*** MATERIAL TO PROCESS ***

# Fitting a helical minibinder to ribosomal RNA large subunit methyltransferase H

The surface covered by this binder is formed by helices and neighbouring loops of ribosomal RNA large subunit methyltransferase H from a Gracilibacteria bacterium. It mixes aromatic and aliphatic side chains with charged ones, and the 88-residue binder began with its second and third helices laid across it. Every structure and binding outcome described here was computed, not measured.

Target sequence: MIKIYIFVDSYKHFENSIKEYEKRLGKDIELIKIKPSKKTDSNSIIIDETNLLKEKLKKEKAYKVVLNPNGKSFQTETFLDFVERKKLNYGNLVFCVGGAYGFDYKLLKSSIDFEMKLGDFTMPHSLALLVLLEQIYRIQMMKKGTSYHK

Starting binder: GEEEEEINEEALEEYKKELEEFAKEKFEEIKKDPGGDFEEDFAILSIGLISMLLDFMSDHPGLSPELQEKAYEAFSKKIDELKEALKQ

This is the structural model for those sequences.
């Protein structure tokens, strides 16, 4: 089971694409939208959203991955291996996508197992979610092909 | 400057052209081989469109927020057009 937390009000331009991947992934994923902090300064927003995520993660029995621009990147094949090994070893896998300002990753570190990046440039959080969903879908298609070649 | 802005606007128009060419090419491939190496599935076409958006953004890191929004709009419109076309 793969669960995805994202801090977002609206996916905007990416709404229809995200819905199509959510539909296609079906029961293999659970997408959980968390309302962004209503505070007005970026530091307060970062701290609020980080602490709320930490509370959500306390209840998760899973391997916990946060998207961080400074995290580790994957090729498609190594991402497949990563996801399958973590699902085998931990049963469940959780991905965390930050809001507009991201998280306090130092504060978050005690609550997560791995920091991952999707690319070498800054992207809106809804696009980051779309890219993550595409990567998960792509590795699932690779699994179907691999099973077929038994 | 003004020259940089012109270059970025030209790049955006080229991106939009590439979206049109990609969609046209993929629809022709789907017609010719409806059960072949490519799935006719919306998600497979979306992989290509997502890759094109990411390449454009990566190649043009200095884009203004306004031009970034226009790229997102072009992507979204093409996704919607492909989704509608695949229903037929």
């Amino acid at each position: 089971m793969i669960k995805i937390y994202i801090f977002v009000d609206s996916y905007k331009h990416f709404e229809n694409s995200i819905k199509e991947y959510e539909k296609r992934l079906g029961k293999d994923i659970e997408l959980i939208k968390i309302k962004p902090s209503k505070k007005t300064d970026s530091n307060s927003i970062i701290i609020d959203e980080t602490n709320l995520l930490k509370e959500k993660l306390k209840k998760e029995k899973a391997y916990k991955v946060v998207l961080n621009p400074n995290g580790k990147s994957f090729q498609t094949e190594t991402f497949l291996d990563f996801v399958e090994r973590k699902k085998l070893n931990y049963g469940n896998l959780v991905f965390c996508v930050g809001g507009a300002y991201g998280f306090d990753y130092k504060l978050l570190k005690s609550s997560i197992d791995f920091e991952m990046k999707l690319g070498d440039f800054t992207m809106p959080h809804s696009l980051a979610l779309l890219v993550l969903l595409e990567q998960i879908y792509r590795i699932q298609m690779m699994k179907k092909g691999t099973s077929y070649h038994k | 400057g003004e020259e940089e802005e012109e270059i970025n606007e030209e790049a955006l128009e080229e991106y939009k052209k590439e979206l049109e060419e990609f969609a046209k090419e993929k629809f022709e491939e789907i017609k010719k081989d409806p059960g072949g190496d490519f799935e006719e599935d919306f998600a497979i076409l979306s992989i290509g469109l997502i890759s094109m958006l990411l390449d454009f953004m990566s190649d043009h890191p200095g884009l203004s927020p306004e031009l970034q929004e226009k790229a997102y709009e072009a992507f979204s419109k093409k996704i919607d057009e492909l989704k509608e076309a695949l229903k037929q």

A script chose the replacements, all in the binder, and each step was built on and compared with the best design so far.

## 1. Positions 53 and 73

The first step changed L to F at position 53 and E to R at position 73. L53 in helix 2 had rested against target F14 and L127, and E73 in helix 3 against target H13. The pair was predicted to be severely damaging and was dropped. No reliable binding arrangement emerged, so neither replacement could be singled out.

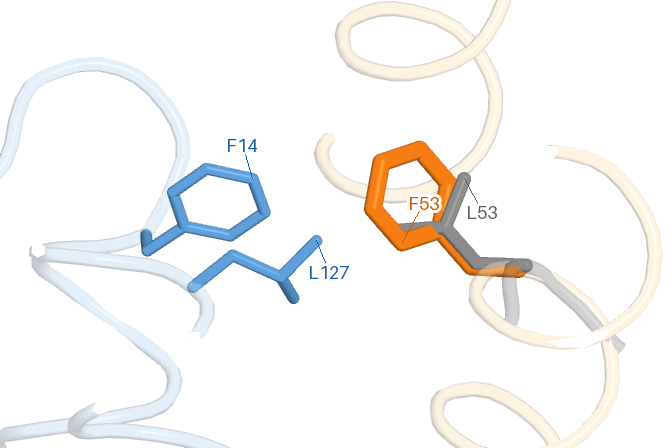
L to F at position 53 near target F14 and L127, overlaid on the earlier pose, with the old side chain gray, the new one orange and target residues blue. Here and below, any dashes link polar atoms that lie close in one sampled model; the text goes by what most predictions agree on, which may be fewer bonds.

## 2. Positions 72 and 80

*** End of MATERIAL TO PROCESS ***

## TASK STATEMENT
Look through the material and find each line that includes "Positions", then copy it.

## ANSWER FOR THE TASK
## 1. Positions 53 and 73
## 2. Positions 72 and 80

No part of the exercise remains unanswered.